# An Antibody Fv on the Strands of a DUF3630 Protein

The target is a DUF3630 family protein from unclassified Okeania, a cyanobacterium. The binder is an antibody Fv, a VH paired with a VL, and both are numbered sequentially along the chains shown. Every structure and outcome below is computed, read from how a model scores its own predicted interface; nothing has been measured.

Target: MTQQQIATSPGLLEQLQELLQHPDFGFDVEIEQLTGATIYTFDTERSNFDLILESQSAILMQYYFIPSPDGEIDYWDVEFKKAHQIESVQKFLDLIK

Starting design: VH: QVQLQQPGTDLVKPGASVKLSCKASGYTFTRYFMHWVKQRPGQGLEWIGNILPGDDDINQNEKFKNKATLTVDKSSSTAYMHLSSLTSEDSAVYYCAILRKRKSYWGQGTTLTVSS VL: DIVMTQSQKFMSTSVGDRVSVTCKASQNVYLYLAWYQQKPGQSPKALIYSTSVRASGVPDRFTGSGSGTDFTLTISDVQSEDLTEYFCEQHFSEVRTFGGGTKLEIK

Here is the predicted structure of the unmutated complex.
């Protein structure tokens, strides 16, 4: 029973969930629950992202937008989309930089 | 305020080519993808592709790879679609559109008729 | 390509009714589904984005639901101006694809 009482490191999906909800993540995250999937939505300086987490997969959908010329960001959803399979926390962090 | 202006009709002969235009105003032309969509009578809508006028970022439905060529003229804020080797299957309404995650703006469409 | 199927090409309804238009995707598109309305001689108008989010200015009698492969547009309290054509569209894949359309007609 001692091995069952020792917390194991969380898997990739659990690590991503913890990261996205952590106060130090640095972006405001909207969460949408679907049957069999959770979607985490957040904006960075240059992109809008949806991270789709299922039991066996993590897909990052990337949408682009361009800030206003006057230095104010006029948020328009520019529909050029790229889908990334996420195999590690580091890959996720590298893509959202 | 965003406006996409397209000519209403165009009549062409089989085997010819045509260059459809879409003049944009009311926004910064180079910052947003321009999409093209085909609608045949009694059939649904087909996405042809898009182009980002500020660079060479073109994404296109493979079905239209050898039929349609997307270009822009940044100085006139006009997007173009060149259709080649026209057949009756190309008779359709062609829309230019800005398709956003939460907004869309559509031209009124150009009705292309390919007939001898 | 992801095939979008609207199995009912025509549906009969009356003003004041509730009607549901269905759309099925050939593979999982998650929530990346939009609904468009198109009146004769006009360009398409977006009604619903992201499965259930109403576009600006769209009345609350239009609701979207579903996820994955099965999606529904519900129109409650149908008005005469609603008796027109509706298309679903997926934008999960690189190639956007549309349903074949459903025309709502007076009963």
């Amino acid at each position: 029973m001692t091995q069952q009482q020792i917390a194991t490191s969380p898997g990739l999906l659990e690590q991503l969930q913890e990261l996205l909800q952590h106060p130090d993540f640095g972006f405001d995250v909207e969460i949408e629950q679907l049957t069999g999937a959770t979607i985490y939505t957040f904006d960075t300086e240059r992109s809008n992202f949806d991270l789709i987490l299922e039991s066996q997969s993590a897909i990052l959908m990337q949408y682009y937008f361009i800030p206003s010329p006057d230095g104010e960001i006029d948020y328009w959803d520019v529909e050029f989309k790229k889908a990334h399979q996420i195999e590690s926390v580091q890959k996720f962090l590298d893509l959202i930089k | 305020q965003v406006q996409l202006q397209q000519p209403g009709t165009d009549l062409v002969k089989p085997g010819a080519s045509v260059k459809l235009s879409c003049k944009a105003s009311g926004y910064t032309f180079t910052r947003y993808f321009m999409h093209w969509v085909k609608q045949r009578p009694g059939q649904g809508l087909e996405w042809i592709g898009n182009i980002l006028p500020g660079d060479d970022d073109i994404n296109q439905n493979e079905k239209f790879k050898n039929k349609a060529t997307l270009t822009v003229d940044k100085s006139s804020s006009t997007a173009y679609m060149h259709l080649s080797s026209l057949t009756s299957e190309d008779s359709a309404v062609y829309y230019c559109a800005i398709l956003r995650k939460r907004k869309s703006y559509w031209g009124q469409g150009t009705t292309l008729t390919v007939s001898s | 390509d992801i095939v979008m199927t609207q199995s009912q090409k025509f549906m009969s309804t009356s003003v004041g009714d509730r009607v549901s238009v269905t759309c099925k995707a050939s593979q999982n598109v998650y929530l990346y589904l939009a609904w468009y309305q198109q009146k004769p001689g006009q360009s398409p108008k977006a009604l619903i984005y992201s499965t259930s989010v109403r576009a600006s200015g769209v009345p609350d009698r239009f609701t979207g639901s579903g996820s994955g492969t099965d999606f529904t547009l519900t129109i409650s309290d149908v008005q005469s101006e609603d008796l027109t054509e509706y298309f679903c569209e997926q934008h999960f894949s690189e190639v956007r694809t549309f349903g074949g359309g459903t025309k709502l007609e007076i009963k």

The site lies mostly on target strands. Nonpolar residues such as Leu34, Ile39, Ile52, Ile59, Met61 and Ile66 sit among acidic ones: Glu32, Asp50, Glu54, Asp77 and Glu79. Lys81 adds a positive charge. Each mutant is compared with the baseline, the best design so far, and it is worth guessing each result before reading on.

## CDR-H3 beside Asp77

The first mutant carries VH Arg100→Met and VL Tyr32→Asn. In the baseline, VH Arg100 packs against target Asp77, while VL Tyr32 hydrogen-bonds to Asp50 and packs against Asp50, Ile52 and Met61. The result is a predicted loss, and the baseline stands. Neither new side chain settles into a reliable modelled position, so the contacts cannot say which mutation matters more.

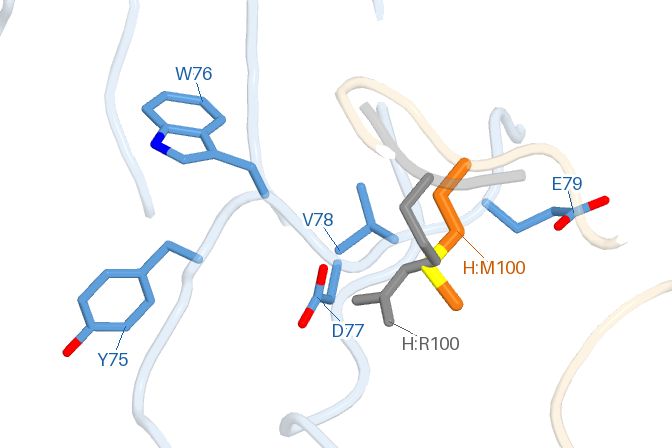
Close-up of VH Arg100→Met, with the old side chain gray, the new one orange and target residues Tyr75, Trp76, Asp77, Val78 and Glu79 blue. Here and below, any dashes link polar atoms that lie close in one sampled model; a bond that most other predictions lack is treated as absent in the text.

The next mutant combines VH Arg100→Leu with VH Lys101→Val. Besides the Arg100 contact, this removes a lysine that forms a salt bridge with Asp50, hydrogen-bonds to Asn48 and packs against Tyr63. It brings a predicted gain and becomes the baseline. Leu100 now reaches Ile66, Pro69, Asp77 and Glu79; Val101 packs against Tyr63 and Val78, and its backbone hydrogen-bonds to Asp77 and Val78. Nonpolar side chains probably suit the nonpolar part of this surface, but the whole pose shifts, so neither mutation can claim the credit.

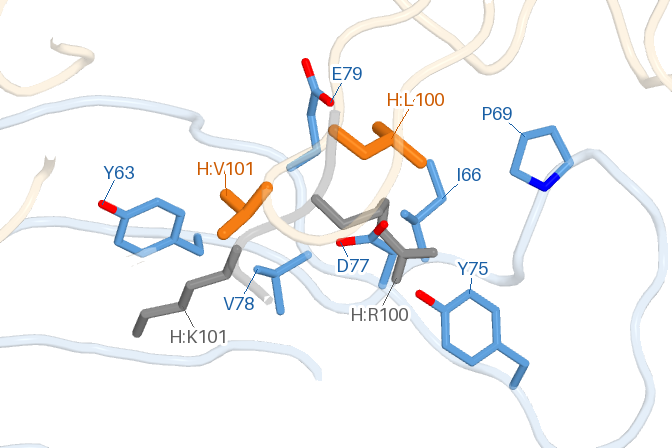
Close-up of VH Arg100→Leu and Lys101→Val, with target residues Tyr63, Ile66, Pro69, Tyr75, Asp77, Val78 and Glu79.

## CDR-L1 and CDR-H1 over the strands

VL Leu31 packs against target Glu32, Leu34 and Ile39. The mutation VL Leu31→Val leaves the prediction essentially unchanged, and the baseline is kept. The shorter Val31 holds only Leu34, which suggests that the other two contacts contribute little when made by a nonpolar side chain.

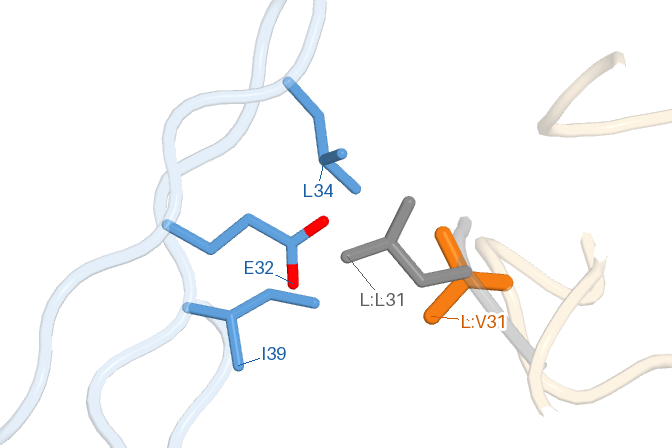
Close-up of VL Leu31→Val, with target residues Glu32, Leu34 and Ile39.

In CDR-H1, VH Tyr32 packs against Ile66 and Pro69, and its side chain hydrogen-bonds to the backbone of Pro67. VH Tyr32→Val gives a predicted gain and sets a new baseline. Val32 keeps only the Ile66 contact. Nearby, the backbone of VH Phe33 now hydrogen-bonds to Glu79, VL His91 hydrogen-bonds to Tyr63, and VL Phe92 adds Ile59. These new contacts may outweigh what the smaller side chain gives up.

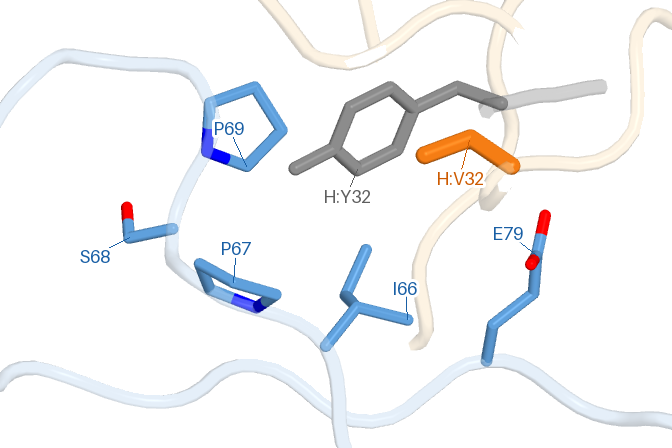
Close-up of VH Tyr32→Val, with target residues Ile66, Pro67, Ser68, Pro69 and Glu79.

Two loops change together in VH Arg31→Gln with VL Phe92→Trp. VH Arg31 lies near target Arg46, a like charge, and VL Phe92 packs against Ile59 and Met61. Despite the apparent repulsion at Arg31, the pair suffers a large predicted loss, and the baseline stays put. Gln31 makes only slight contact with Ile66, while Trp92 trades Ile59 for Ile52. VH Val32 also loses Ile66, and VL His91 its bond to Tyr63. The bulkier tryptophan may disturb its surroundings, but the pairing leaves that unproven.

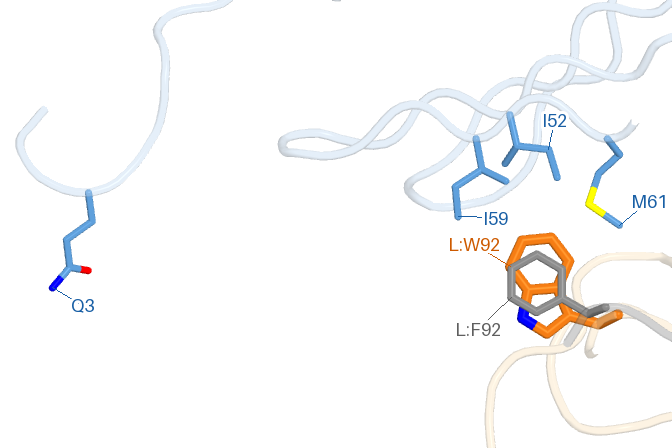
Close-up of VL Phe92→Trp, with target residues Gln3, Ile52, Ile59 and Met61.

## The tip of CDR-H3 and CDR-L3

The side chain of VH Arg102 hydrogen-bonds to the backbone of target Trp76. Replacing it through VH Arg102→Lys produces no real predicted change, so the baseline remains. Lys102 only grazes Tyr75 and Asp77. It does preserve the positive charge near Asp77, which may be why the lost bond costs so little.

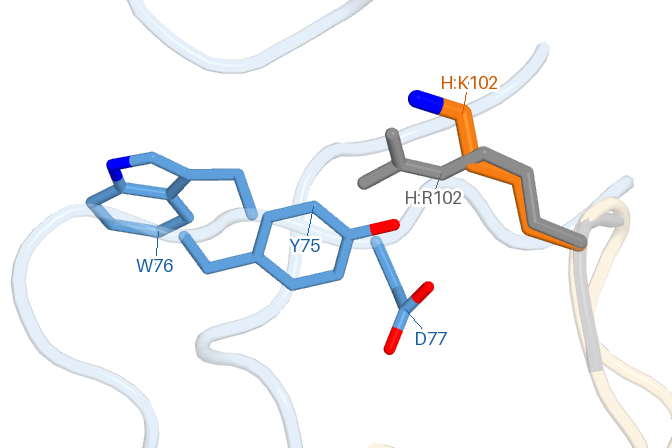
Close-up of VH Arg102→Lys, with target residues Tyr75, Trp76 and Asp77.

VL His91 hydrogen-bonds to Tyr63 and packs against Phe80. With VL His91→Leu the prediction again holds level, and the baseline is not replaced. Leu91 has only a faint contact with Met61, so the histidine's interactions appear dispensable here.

════════════════════

[WORK TASK]: Reproduce exactly the lines above that run from the one with "The first mutant" to the one with "VL Leu31 packs", both included, leaving pictures out.

[RESULT FOR THIS EXERCISE]:
The first mutant carries VH Arg100→Met and VL Tyr32→Asn. In the baseline, VH Arg100 packs against target Asp77, while VL Tyr32 hydrogen-bonds to Asp50 and packs against Asp50, Ile52 and Met61. The result is a predicted loss, and the baseline stands. Neither new side chain settles into a reliable modelled position, so the contacts cannot say which mutation matters more.

Close-up of VH Arg100→Met, with the old side chain gray, the new one orange and target residues Tyr75, Trp76, Asp77, Val78 and Glu79 blue. Here and below, any dashes link polar atoms that lie close in one sampled model; a bond that most other predictions lack is treated as absent in the text.

The next mutant combines VH Arg100→Leu with VH Lys101→Val. Besides the Arg100 contact, this removes a lysine that forms a salt bridge with Asp50, hydrogen-bonds to Asn48 and packs against Tyr63. It brings a predicted gain and becomes the baseline. Leu100 now reaches Ile66, Pro69, Asp77 and Glu79; Val101 packs against Tyr63 and Val78, and its backbone hydrogen-bonds to Asp77 and Val78. Nonpolar side chains probably suit the nonpolar part of this surface, but the whole pose shifts, so neither mutation can claim the credit.

Close-up of VH Arg100→Leu and Lys101→Val, with target residues Tyr63, Ile66, Pro69, Tyr75, Asp77, Val78 and Glu79.

## CDR-L1 and CDR-H1 over the strands

VL Leu31 packs against target Glu32, Leu34 and Ile39. The mutation VL Leu31→Val leaves the prediction essentially unchanged, and the baseline is kept. The shorter Val31 holds only Leu34, which suggests that the other two contacts contribute little when made by a nonpolar side chain.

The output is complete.